Exercise directions:
Return the lines of the material below exactly, beginning with the line that has "## 3. Position 33 again" in it and finishing with the line that has "Phenylalanine 56 to isoleucine exchanged" in it. Leave all pictures aside.

Start of Block

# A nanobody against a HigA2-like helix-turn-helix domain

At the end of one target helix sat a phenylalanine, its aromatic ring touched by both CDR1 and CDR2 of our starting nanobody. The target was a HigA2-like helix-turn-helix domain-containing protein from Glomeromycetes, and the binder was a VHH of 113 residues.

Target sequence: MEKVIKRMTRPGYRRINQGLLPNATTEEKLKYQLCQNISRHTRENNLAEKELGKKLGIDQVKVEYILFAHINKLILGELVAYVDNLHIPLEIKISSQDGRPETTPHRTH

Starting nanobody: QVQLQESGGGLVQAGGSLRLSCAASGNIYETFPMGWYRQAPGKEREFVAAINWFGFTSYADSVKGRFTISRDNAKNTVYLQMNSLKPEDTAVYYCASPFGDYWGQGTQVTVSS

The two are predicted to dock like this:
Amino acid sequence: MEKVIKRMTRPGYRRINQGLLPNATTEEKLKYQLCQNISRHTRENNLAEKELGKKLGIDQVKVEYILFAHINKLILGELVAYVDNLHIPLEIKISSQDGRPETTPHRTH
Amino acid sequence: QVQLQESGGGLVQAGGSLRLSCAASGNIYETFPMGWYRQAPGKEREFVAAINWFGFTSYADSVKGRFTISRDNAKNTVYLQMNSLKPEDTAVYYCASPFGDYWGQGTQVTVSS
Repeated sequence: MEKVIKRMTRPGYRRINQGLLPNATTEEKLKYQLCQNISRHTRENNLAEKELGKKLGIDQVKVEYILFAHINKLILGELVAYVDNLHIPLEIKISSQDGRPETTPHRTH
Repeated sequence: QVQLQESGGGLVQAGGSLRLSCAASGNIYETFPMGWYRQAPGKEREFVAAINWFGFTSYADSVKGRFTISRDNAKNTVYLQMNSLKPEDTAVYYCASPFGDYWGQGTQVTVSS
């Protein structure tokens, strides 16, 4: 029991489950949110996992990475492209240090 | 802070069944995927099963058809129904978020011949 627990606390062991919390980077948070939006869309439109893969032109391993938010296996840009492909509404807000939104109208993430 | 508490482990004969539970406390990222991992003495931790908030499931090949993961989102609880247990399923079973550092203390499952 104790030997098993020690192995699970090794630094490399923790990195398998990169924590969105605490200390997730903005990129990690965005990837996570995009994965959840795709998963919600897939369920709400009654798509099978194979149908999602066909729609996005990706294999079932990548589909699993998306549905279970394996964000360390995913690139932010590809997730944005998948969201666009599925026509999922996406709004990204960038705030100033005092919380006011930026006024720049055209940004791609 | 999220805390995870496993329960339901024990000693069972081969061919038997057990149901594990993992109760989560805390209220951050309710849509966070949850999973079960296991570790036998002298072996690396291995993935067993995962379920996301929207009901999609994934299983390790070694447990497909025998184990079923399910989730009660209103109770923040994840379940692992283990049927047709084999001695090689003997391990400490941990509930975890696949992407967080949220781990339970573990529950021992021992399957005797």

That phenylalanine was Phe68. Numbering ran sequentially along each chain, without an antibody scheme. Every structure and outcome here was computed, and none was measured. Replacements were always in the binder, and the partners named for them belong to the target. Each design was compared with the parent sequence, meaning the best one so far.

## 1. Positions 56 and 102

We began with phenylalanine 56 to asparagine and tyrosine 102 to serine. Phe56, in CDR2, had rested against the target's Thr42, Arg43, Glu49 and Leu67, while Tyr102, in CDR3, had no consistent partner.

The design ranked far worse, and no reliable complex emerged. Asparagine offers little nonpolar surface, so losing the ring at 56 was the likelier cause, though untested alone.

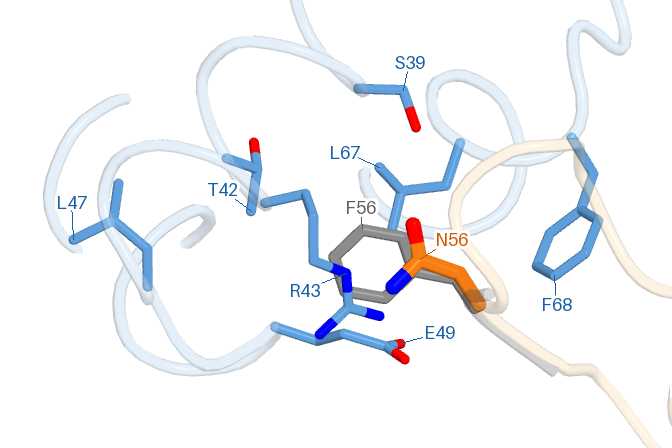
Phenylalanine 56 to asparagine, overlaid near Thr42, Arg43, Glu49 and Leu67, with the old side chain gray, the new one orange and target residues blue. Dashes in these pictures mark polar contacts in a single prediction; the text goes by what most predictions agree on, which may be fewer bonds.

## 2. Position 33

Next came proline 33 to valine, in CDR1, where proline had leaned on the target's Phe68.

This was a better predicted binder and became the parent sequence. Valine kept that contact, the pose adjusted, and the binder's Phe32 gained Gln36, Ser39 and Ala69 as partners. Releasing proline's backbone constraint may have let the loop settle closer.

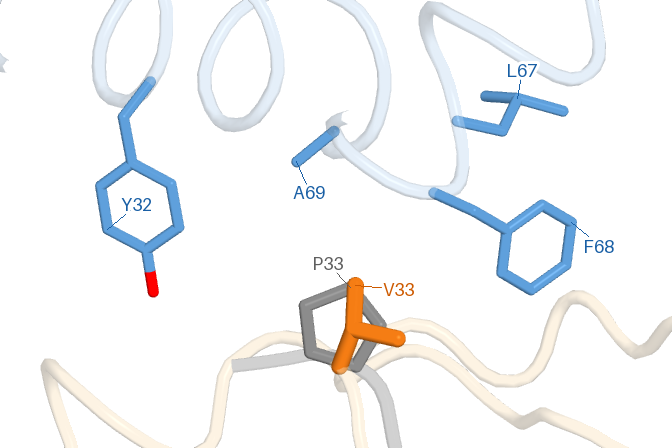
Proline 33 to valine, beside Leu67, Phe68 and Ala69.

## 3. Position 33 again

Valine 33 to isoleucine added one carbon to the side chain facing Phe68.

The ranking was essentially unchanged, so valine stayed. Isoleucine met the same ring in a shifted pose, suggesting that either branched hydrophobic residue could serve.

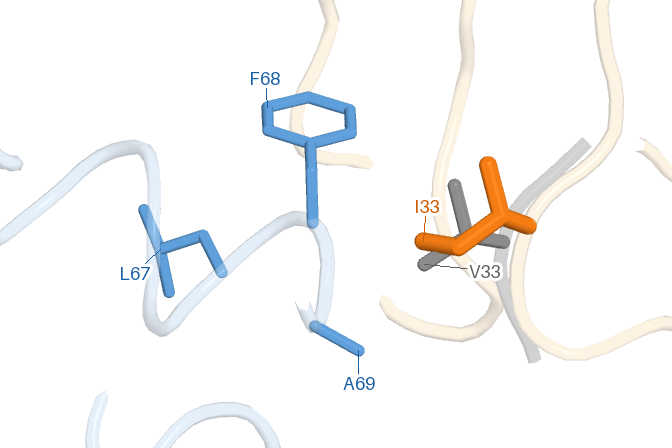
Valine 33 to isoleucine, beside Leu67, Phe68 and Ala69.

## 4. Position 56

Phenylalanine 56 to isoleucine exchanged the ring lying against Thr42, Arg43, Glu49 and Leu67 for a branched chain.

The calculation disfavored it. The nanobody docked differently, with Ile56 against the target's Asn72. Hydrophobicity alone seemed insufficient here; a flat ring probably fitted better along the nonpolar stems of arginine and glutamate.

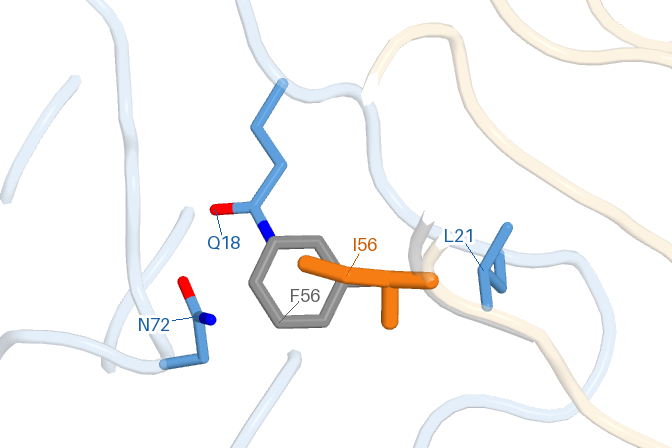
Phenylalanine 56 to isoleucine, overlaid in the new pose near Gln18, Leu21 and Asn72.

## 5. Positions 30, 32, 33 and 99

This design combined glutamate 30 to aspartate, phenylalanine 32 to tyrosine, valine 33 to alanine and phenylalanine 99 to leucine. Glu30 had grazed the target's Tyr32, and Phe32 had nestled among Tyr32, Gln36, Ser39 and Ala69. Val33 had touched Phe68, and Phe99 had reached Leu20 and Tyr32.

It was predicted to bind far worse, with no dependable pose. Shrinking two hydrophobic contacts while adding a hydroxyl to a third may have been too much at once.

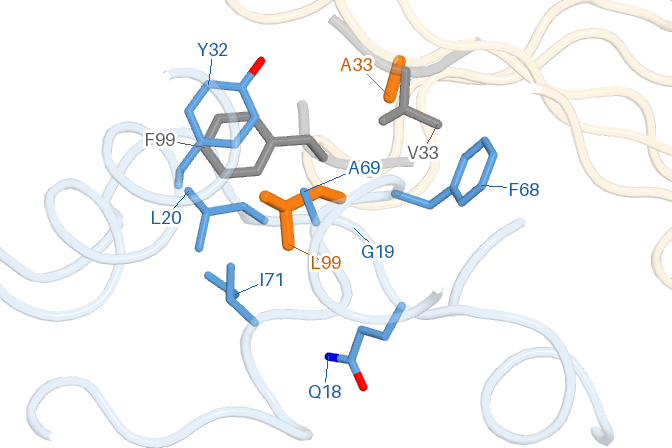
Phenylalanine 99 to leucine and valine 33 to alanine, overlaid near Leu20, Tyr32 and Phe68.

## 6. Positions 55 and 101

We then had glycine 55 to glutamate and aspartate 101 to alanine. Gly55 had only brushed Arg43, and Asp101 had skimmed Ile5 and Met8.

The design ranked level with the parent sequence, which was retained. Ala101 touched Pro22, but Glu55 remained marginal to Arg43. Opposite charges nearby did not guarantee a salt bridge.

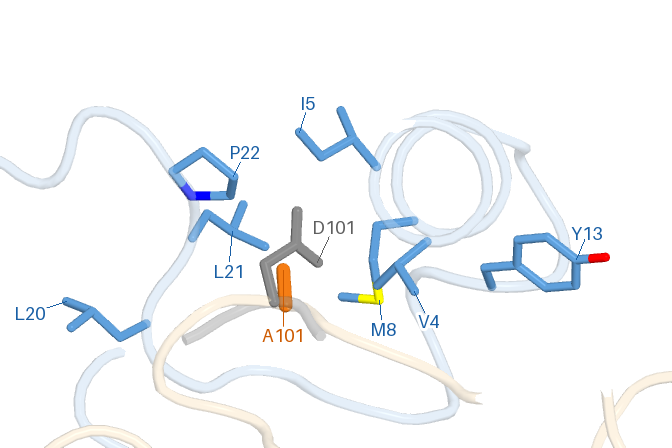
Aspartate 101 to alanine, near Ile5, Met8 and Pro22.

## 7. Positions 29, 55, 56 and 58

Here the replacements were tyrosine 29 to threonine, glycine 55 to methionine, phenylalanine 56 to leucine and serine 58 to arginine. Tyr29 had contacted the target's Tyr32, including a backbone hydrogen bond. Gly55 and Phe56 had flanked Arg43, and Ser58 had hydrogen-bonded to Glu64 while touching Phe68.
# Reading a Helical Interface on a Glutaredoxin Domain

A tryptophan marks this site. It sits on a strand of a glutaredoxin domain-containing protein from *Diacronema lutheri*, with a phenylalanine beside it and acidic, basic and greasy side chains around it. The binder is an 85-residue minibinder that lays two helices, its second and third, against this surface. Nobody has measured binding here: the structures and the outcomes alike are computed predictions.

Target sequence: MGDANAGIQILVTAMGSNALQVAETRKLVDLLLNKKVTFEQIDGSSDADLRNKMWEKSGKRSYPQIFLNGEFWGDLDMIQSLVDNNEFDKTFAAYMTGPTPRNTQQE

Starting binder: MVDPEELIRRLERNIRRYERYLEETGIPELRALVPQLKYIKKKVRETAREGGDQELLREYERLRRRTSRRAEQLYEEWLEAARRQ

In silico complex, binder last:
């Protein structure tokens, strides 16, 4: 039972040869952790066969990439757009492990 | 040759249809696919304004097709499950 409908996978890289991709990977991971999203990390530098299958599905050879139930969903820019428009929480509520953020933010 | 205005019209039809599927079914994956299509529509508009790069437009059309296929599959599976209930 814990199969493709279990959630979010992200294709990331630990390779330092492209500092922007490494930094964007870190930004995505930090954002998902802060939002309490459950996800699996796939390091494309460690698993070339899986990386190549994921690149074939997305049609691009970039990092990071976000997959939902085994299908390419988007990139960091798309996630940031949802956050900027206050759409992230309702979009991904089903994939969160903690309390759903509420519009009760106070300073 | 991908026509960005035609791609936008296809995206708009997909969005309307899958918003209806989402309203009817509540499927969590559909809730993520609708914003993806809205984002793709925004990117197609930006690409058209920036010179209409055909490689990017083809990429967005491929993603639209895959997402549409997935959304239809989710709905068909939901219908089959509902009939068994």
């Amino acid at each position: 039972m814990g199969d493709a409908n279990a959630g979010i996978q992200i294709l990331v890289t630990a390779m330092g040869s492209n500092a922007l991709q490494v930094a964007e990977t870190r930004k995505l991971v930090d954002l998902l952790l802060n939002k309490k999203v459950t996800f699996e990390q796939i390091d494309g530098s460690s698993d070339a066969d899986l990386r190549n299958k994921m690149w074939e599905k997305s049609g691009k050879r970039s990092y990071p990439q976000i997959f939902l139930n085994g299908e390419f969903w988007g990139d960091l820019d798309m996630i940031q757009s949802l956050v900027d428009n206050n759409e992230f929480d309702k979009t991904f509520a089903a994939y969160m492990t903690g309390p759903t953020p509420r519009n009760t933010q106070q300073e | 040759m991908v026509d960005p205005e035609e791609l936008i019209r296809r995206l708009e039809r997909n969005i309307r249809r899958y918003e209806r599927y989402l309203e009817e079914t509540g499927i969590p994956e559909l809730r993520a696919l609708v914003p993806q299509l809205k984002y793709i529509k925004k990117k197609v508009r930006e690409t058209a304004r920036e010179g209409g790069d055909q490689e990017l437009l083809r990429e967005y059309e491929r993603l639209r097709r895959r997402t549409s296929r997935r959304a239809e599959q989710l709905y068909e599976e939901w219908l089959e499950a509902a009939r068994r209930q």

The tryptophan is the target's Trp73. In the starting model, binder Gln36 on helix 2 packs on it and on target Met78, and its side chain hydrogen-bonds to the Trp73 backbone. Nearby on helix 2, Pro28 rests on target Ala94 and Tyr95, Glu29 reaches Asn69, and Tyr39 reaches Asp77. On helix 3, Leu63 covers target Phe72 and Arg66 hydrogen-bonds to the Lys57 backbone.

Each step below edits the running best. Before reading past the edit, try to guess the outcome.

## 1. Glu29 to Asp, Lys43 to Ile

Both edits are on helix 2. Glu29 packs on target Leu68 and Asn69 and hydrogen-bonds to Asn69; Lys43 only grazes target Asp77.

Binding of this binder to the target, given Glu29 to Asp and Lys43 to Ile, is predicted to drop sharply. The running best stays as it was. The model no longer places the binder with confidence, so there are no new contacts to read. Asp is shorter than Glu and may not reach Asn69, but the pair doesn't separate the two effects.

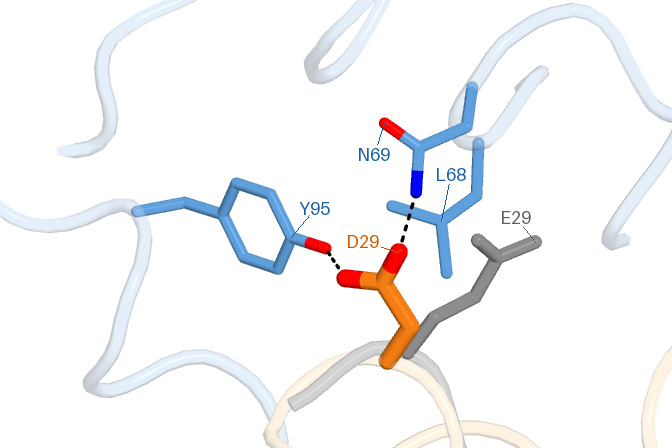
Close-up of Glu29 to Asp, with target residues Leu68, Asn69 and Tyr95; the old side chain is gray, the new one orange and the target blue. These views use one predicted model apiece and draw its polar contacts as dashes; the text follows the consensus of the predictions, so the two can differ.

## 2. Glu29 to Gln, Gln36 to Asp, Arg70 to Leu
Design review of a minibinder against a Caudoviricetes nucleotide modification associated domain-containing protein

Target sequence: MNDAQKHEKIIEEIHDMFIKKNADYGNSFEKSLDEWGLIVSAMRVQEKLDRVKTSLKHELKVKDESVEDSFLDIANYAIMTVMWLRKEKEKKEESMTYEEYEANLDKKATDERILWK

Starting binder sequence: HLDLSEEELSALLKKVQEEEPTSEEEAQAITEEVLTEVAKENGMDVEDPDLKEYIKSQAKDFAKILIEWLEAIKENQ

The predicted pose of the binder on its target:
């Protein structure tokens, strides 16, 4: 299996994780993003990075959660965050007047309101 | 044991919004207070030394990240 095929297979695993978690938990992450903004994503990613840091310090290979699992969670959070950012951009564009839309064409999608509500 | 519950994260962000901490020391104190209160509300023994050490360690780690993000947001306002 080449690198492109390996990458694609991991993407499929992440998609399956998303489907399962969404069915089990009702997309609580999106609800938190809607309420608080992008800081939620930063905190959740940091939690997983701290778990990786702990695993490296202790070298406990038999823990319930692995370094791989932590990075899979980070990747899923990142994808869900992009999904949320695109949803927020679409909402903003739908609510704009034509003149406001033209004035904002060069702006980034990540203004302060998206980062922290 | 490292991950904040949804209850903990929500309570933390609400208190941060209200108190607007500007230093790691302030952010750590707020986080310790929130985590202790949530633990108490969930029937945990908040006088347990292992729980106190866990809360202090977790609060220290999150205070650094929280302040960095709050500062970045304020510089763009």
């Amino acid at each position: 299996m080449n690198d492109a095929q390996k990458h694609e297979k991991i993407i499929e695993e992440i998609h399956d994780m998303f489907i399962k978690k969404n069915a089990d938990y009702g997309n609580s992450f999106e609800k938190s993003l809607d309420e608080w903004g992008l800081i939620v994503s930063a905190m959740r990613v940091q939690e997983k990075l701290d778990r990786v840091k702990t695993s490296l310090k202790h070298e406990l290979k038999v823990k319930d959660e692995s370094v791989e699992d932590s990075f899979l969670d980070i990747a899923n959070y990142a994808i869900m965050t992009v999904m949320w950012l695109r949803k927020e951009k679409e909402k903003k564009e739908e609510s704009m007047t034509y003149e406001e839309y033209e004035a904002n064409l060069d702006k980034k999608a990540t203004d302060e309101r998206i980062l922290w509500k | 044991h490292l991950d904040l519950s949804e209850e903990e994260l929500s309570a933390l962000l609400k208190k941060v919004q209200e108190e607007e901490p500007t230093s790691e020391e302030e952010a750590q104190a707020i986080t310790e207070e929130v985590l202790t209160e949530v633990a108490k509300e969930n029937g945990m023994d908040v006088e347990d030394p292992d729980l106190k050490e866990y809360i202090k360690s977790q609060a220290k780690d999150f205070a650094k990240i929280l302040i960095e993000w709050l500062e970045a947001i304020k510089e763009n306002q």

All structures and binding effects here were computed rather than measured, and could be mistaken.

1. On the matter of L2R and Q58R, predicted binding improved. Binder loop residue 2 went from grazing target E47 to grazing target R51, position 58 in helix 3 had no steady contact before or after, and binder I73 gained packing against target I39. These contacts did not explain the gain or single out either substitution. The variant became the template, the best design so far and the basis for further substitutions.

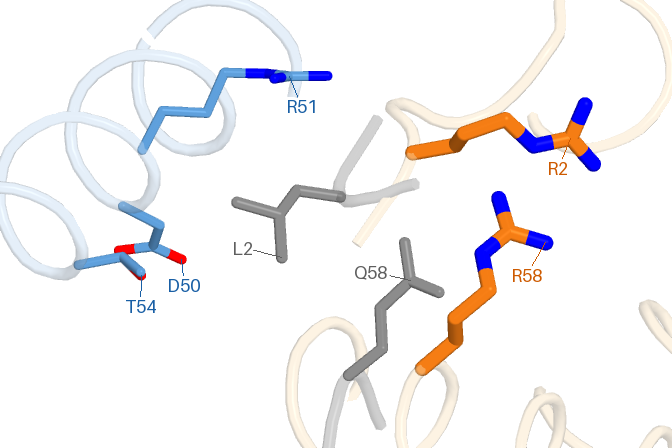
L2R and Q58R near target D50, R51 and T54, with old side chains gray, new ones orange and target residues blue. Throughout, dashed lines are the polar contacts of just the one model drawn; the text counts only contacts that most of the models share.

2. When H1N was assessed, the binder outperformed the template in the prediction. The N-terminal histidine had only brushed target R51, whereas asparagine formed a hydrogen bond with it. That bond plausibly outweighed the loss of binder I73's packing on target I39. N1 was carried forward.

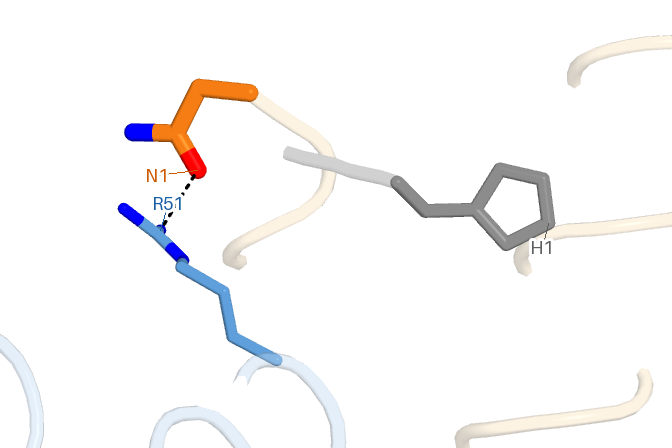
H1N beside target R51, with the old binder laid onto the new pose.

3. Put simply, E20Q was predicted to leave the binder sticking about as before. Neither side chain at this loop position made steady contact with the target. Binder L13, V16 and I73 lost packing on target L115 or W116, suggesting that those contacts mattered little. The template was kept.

End of Block

Output:
## 3. Position 33 again

Valine 33 to isoleucine added one carbon to the side chain facing Phe68.

The ranking was essentially unchanged, so valine stayed. Isoleucine met the same ring in a shifted pose, suggesting that either branched hydrophobic residue could serve.

Valine 33 to isoleucine, beside Leu67, Phe68 and Ala69.

## 4. Position 56

Phenylalanine 56 to isoleucine exchanged the ring lying against Thr42, Arg43, Glu49 and Leu67 for a branched chain.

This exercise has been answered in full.